One significant reason for optimism is that 78 percent of unemployed workers report that they are only temporarily laid off and expect to be recalled to their job.

Those who said they lost their jobs temporarily surged to an unprecedented 18.1 million, with the remaining 2 million workers reporting permanent losses.

"Not all layoffs are the same," said Erica Groshen, a faculty member at the Cornell University School of Industrial and Labor Relations and the former commissioner of the BLS during the Obama administration. "One glimmer of hope in the otherwise scary labor market statistics is the high rate of temporary furloughs and the use of cut hours," she said. "If the past is a guide, these choices by employers may mean that a rapid recovery of jobs and earnings may be possible as COVID restrictions are lifted."

Groshen added that "the more that employers use furloughs rather than pink slips, the more likely we are to have a speedier, more productive and less stressful recovery."

She said that previously, most workers on temporary layoff have been recalled to their former jobs where they can be immediately productive, and employers are spared the uncertainties of getting the skilled workforce they need.

"The question is how many of the job losses will become permanent as the shutdowns and the pandemic lingers, and as the dynamics of a natural disaster morph into the dynamics of a recession," Wright said.

"For now, it's just hope," Bunker said. "Weekly unemployment insurance claims are still tracking in the millions, job postings on Indeed are nearly 40 percent lower than they were at this time last year, and, most importantly, the coronavirus is not yet under control. A cataclysm has hit the U.S. labor market, and the destruction is still ongoing."

Hospitality and Leisure Grounded

As expected, employment in leisure and hospitality plummeted by 7.7 million, or 47 percent.
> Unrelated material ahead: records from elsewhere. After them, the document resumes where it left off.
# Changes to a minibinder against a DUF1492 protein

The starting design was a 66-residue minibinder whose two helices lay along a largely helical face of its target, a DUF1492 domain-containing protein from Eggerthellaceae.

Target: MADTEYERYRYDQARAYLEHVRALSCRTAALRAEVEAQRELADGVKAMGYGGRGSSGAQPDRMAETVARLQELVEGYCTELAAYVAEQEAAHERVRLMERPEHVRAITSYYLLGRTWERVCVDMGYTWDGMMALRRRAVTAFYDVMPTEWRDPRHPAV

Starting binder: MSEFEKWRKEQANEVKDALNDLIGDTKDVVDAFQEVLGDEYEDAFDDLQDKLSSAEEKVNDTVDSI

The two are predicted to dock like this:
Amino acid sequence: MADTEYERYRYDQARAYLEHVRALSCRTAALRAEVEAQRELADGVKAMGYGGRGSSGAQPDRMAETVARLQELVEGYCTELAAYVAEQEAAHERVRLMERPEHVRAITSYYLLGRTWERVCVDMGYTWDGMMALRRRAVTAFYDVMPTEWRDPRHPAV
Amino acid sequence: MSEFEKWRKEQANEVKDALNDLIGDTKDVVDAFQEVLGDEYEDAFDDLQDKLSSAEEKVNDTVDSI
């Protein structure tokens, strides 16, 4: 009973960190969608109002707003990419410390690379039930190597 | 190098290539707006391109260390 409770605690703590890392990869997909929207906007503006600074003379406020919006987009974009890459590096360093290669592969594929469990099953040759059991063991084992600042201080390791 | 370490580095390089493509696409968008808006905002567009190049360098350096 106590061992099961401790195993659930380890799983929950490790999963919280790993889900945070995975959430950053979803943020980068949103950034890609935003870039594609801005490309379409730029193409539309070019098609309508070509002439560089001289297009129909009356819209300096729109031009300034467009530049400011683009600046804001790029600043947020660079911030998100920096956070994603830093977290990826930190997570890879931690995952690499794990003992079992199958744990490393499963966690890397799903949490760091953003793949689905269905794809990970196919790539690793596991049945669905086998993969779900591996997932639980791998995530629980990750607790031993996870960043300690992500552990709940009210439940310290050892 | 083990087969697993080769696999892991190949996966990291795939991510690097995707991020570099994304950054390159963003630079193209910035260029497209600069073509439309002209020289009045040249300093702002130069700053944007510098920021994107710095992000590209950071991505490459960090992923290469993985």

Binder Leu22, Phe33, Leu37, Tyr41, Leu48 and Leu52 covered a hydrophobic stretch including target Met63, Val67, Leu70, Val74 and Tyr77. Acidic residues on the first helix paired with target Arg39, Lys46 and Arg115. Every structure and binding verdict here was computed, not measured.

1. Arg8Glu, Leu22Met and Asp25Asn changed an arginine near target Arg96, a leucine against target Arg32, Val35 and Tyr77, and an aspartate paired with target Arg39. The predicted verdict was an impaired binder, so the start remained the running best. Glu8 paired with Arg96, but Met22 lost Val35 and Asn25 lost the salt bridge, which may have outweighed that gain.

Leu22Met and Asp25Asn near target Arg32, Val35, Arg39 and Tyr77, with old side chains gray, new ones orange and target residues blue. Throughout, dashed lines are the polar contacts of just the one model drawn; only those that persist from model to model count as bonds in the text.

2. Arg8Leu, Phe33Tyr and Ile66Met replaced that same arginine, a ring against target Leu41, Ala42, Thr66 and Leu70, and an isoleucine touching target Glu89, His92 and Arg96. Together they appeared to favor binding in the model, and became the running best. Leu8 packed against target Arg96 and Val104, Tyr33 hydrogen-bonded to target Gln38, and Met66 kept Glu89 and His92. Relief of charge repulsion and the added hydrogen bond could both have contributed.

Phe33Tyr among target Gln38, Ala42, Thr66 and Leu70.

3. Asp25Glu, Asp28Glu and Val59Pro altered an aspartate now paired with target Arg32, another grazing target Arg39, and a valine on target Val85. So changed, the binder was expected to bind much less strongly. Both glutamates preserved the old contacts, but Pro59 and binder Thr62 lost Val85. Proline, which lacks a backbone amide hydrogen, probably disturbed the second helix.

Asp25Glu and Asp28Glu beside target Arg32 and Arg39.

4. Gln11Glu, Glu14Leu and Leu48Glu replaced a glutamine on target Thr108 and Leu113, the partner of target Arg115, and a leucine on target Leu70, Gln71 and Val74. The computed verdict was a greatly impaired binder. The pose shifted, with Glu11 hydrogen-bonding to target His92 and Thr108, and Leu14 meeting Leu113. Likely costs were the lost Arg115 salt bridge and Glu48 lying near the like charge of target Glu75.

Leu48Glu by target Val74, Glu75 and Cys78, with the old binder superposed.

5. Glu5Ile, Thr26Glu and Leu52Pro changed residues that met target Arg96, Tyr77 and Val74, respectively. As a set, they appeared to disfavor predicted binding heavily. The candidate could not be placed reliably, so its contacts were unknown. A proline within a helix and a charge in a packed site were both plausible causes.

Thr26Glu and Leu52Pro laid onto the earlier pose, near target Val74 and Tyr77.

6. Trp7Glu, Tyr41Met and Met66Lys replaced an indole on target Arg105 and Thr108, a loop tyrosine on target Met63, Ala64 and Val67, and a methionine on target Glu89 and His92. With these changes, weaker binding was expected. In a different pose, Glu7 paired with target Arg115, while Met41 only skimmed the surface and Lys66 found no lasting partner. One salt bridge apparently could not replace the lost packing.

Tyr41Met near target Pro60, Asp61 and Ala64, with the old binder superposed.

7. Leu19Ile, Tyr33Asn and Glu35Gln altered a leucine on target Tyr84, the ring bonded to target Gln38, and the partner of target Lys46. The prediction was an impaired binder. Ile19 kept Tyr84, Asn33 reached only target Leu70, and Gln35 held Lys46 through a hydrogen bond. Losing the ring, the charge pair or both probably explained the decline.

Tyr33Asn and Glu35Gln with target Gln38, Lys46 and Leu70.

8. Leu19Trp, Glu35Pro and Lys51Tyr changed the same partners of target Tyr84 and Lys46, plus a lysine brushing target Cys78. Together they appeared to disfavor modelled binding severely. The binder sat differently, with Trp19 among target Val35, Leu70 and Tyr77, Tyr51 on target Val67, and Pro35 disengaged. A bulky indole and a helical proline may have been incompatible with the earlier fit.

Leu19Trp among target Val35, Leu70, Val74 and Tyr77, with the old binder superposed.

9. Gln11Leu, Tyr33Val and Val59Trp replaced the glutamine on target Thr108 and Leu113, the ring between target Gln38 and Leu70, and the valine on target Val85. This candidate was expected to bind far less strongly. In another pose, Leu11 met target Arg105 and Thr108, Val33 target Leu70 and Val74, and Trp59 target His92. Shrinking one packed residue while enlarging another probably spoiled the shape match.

Almost three-quarters of the lost jobs occurred in restaurants and bars (-5.5 million), but losses were also felt in the arts, entertainment and recreation sector (-1.3 million) and in hotels and motels (-839,000).

"Job loss is broad but is hitting low-wage sectors particularly hard," Shierholz said.

Professional/business services and retail each reported 2.1 million job losses, employment in health care declined by 1.4 million and manufacturing dropped by 1.3 million jobs as U.S. manufacturing activity dropped to an 11-year low.

"The backdrop for manufacturers is very bleak, with collapsing global demand, ongoing supply chain disruptions, and high levels of uncertainty all posing very significant challenges," said Oren Klachkin, an economist at Oxford Economics in New York City. "We do not expect output losses to be recouped until 2021."

Construction payrolls fell by 975,000 and transportation and warehousing headcount fell by 584,000. "Government also shed nearly a million jobs, mostly at the local level," Wright said.

Increased Wages No Reason to Celebrate

Average hourly earnings jumped nearly 8 percent in April year-over-year, a new record, but indicative of the job losses in lower-wage occupations skewing the data.

"With millions of disproportionately low-wage workers losing their jobs, average wages jumping up like this is not good," Shierholz said. "It's not because people got big raises, it's because we dropped low-wage workers and many people who have hung on to their jobs are seeing their hours cut."